Más del 90% de los plásticos post- consumo en Argentina nunca son reciclados. La pequeña parte que es reciclada pierde mucho de su resistencia y tiene que tener su espesor incrementado sustancialmente para compensar esta deficiencia y poseer las mismas características de un plástico fabricado con materia prima virgen. La naturaleza funcional de un plástico reciclado es tan pobre que su uso muchas veces es limitado a bolsas muy gruesos para basura. También, estos plásticos reciclados con material plástico post-consumo pueden contener olores y su uso esta prohibido para contacto con alimentos. Estas características eliminan la posibilidad de consumo de plásticos reciclados en más del 50% de las aplicaciones.

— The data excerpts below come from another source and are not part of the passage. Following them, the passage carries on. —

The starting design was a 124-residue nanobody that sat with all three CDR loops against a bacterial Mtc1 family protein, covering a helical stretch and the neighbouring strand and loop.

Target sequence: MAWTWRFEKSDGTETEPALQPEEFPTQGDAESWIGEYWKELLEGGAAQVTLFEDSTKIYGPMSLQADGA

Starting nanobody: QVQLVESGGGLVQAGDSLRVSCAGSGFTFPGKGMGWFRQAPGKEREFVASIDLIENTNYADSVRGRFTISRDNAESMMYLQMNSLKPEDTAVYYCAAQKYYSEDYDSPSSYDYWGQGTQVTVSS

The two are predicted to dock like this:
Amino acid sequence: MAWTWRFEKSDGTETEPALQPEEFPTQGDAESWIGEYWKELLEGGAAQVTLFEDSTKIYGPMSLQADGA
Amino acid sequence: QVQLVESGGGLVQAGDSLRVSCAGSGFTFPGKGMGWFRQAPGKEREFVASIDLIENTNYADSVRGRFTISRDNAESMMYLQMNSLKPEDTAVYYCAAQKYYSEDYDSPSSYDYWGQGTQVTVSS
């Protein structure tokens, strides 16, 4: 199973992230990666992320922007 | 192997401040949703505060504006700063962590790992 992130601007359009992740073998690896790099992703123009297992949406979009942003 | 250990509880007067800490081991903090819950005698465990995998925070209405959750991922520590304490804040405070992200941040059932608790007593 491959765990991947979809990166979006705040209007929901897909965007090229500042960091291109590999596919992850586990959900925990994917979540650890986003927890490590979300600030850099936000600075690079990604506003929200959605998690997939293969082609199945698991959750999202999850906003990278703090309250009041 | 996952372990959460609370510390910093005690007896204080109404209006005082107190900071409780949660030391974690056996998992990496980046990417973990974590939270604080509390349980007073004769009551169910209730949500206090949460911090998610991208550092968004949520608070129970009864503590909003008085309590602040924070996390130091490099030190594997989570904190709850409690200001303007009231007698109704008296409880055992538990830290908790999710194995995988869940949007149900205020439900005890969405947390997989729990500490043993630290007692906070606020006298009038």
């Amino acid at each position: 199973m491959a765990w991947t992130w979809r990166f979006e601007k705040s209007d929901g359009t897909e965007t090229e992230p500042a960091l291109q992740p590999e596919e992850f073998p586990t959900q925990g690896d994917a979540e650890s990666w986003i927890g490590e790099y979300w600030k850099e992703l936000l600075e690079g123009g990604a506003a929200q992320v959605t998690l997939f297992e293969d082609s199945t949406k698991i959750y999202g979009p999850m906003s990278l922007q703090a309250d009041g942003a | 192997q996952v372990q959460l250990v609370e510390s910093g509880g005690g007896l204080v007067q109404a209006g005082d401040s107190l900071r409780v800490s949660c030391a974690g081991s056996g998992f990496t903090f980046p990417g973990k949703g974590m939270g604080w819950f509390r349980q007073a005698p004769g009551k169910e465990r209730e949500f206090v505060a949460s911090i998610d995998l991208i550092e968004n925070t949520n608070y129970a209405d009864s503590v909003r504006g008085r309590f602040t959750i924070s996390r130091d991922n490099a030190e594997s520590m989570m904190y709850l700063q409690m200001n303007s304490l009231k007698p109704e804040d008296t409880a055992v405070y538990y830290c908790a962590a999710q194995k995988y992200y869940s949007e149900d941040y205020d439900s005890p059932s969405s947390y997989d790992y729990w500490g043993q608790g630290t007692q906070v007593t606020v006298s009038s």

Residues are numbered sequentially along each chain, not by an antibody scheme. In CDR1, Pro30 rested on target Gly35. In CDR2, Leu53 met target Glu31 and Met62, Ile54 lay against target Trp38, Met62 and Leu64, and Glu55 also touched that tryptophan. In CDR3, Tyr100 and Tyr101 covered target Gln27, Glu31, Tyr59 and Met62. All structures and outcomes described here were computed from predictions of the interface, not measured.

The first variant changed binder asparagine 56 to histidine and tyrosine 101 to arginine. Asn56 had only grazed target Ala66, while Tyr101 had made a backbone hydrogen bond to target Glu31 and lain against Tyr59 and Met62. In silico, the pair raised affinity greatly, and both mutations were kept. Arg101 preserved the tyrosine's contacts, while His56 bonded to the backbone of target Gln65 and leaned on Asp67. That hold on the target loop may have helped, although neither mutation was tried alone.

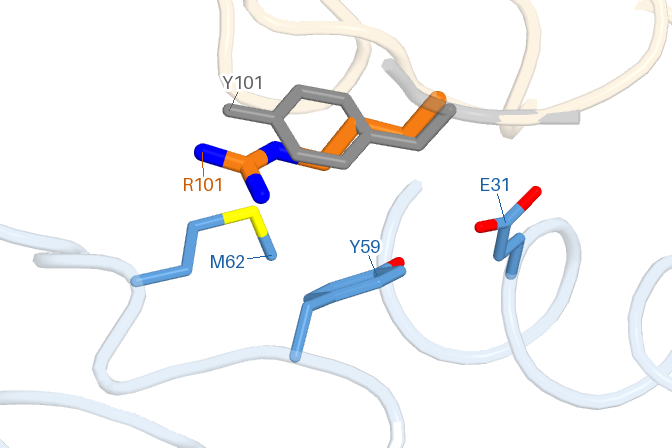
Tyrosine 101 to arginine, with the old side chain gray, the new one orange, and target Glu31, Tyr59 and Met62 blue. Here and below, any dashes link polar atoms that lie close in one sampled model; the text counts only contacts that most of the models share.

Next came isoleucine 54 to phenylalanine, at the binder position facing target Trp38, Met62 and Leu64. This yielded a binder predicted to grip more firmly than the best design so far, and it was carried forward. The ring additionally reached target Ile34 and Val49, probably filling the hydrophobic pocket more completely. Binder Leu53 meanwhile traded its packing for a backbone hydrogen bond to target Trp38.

El consumo de energía para el reciclado de plásticos es significativo. Como consecuencia de la necesidad de tener mayor espesor, por ejemplo el doble, el producto final reciclado será dos veces más pesado, consumiendo más combustible para el transporte, aumentando las emisiones de gases en la atmósfera.
Por lo tanto, necesitando utilizar más material reciclado para fabricar el mismo producto, se utiliza mucha más energía para producir algo que solamente podrá ser utilizado en poquísimas aplicaciones. El reciclado no auxilia como una solución ambientalmente justificable.